Attorney Robert Kasieta fought Justice Roggensack's decision to participate after initially stepping aside: 'The whole thing seems troubling to me.'
In late 2006, a Grant County jury ordered Daniel Virnich and Jack Moores to pay a $6.5 million judgment, the largest in Wisconsin that year. The lawsuit brought by receiver Michael Polsky had accused the two men of plundering a stereo components company, through excessive payments to themselves.
The company had gone belly up, leaving its creditors -- including numerous small businesses -- with major losses.
Virnich and Moores appealed, citing cases an appeals court said "offer support for the proposition that they were free to manage [the company] for their own benefit," even if creditors were harmed.
The appeals court asked (PDF) the state Supreme Court to take the case, Polsky v. Virnich, saying prior case law "points to conflicting results" which the higher court needed to resolve. It predicted the case would have "statewide impact on corporations, the banks who lend to them, and others who contract with them."

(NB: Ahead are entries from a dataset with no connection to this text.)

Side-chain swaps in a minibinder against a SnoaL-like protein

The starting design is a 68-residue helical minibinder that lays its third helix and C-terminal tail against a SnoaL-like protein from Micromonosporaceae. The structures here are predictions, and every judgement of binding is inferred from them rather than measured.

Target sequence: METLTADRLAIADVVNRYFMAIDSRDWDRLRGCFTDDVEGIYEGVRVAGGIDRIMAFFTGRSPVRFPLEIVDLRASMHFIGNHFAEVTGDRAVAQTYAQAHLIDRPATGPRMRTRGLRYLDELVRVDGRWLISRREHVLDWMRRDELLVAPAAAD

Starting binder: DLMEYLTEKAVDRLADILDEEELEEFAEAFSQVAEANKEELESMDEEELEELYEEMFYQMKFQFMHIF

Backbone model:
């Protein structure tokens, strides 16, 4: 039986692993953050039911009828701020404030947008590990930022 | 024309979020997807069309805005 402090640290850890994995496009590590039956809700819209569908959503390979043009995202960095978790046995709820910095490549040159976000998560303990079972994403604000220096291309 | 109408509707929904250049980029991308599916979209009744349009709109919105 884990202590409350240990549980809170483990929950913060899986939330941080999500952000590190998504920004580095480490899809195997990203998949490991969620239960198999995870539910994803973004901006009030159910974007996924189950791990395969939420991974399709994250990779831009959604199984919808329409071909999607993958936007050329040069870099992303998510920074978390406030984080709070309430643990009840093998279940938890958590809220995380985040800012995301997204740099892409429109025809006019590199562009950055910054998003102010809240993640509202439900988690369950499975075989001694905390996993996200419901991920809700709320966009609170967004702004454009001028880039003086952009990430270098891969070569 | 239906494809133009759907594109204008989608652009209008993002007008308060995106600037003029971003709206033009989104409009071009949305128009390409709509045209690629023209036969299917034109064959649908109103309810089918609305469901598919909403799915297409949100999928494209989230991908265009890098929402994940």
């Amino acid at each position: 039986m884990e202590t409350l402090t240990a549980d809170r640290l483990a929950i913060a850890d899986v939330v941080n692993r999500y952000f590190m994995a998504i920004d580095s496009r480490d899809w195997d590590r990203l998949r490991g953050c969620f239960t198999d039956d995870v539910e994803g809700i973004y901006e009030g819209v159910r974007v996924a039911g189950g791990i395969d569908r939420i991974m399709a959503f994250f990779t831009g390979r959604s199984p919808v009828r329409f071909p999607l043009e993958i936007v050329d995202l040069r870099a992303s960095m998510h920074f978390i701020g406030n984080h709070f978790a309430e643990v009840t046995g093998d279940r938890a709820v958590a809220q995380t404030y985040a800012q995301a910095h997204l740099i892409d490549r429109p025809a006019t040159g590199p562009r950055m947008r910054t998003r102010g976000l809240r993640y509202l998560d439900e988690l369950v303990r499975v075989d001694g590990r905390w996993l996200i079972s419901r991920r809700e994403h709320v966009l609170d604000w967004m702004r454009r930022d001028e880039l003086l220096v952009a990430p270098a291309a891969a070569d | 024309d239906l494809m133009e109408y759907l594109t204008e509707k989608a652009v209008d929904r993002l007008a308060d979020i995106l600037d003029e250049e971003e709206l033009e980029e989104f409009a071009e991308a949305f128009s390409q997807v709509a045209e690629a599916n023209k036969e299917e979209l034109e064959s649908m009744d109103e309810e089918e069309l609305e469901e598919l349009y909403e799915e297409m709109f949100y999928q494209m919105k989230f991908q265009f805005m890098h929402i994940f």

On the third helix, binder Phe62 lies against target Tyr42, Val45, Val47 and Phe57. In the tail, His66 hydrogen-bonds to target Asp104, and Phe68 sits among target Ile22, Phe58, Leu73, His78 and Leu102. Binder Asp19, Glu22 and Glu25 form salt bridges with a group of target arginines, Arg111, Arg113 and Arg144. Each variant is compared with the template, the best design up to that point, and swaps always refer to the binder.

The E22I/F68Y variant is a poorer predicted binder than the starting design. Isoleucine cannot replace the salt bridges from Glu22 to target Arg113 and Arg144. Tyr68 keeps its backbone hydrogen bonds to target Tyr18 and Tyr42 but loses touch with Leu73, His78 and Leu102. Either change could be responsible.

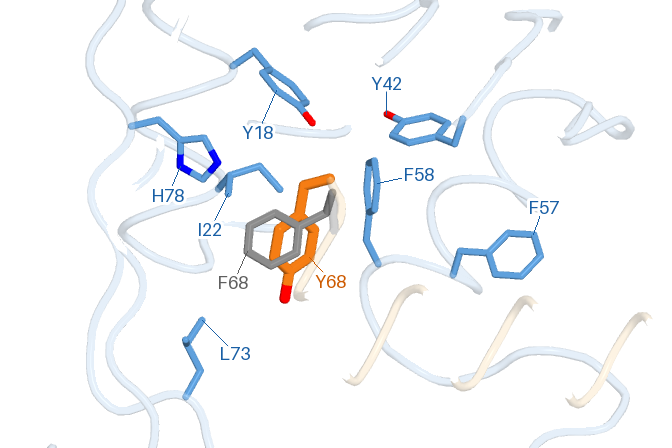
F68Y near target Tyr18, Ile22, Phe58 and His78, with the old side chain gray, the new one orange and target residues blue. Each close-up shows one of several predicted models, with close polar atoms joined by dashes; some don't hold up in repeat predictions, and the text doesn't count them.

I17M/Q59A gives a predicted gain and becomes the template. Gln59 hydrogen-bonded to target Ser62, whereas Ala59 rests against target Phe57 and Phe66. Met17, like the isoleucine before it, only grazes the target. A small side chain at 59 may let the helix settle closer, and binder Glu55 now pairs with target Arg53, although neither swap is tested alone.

When the case came before the Supreme Court in 2009, the liberal group One Wisconsin Now delivered 2,400 signatures on petitions asking Justices Annette Ziegler and Michael Gableman to recuse themselves. The petitions noted that Wisconsin Manufacturers & Commerce, a business lobby group which spent about $4 million helping elect these two justices, had sided with Virnich and Moores.
Ziegler and Gableman did not step aside, but Justice Patience Roggensack did, without explanation. The two men's attorney, Donald Schott of Quarles & Brady, had represented Roggensack in a December 2008 proceeding (PDF) before the state Government Accountability Board.
With Roggensack sitting out, the Supreme Court deadlocked 3-3, so the matter was returned to the appeals court. In January 2010, the appeals court overturned the jury verdict, saying it felt bound by a prior case which held that officers have no fiduciary duty to creditors so long as the corporation remains "a going concern," as this one was.
"[W]e do not believe that the [prior] case sets forth a sensible rule," the appeals court wrote, urging the Supreme Court to modify this rule. Otherwise, it warned, a corporation's owners and officers can "strip many of the remaining assets of the 'sinking ship,'" without regard for creditors.
So the Supreme Court took the case again. This time, Roggensack participated, but fellow Justice Ziegler did not. That produced another 3-3 deadlock, preserving the appeals court ruling that left Virnich and Moores $6.5 million richer and creditors out in the cold.
Polsky's attorney, Robert Kasieta, said the losses included about $1 million in bank loans and $500,000 in unsecured debt to dozens of mainly small creditors, such as local hardware stores.
Roggensack and Ziegler both declined to discuss why they alternately took part in this case and declined to do so. But Ziegler conveyed through a court spokesman that "justices are not required to state reasons for recusal, and they rarely do."
And Roggensack, whose 10-year term expires in 2013 (she has registered to run for reelection), did not respond to a letter from the Wisconsin Center for Investigative Journalism that asked whether Schott provided services for free or at a reduced rate. Schott, in an interview, said this was subject to attorney-client privilege.
"The whole thing seems troubling to me regardless of whether Justice Roggensack paid Quarles & Brady," Kasieta said. "But it is particularly odious if Justice Roggensack received free representation and then returned to sit on a case in which she had already recused, all to save the day for the very lawyer who had given her free service."
After the court's fateful March 2011 decision, Kasieta, who lost a $2.1 million paycheck in the deal, filed a motion arguing that Roggensack should not have taken part, after her earlier recusal.
"Lawyers are uniquely positioned to raise issues of fundamental fairness when we see them," Kasieta said. "If lawyers don't raise these issues, no one will."
In July 2011, Roggensack participated in a vote rejecting Kasieta's motion. Kasieta asked the U.S. Supreme Court to hear the case. In January, it declined.
The Wisconsin Bankers Association sided with Polsky, saying current law gives officers and others "the green light to raid the corporate coffers before shutting the corporation down." Michael Semmann, a spokesman for the group, said he has "no real data" as to how often this occurs.
Bill Lueders is the Money and Politics Project director at the Wisconsin Center for Investigative Journalism. The project, a partnership of the Center and MapLight, is supported by the Open Society Institute.